[Data for analysis Boundary: Start]
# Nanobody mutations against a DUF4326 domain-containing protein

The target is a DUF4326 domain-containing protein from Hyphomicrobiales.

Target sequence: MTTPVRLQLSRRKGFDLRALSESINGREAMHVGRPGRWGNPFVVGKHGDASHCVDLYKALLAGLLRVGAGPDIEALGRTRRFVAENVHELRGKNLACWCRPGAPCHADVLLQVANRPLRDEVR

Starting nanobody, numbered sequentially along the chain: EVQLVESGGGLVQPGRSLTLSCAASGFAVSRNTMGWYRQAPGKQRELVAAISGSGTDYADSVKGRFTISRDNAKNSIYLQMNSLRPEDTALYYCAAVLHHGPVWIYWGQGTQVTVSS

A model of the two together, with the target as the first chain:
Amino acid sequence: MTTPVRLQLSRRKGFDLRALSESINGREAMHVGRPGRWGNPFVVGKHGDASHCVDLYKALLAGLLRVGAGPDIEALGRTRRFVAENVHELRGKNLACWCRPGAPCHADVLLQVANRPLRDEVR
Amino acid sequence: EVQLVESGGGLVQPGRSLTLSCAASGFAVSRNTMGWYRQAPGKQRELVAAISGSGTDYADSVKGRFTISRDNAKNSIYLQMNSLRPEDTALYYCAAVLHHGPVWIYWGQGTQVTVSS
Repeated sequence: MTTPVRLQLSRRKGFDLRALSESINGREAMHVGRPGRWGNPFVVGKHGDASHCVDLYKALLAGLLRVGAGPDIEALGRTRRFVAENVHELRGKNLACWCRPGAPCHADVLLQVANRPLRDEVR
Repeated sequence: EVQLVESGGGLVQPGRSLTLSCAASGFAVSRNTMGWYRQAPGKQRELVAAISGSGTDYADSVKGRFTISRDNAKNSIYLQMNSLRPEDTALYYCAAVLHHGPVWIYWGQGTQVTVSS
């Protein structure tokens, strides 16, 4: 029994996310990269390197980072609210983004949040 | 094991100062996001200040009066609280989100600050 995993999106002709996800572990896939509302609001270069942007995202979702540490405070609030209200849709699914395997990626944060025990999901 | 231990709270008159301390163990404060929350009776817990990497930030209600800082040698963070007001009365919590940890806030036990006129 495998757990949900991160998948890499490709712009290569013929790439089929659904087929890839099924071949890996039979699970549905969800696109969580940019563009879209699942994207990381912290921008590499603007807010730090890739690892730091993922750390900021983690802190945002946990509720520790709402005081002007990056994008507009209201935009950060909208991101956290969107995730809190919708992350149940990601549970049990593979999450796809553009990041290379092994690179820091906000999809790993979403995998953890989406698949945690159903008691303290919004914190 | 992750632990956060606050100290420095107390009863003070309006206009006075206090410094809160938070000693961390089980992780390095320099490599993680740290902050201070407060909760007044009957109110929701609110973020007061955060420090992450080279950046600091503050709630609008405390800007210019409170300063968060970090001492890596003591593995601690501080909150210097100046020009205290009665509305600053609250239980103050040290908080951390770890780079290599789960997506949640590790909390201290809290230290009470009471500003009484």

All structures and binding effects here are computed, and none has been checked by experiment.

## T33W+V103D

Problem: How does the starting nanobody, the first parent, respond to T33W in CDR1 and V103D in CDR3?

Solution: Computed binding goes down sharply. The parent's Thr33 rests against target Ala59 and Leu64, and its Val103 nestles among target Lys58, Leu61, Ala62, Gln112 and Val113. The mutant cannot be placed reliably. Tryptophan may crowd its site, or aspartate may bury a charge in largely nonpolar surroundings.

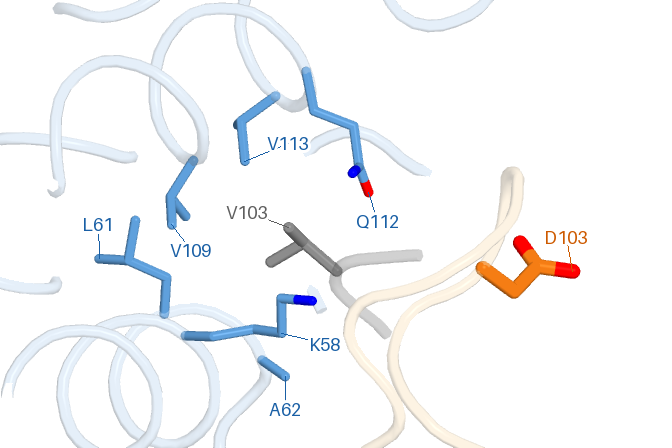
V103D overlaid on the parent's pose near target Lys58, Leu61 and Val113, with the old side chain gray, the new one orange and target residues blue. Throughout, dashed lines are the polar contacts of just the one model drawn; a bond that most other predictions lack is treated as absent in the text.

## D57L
[Data for analysis Boundary: End]
*Aim of the exercise*:
Find the lines above that include the string "model" and copy them.

*Solution to the exercise*:
A model of the two together, with the target as the first chain:
V103D overlaid on the parent's pose near target Lys58, Leu61 and Val113, with the old side chain gray, the new one orange and target residues blue. Throughout, dashed lines are the polar contacts of just the one model drawn; a bond that most other predictions lack is treated as absent in the text.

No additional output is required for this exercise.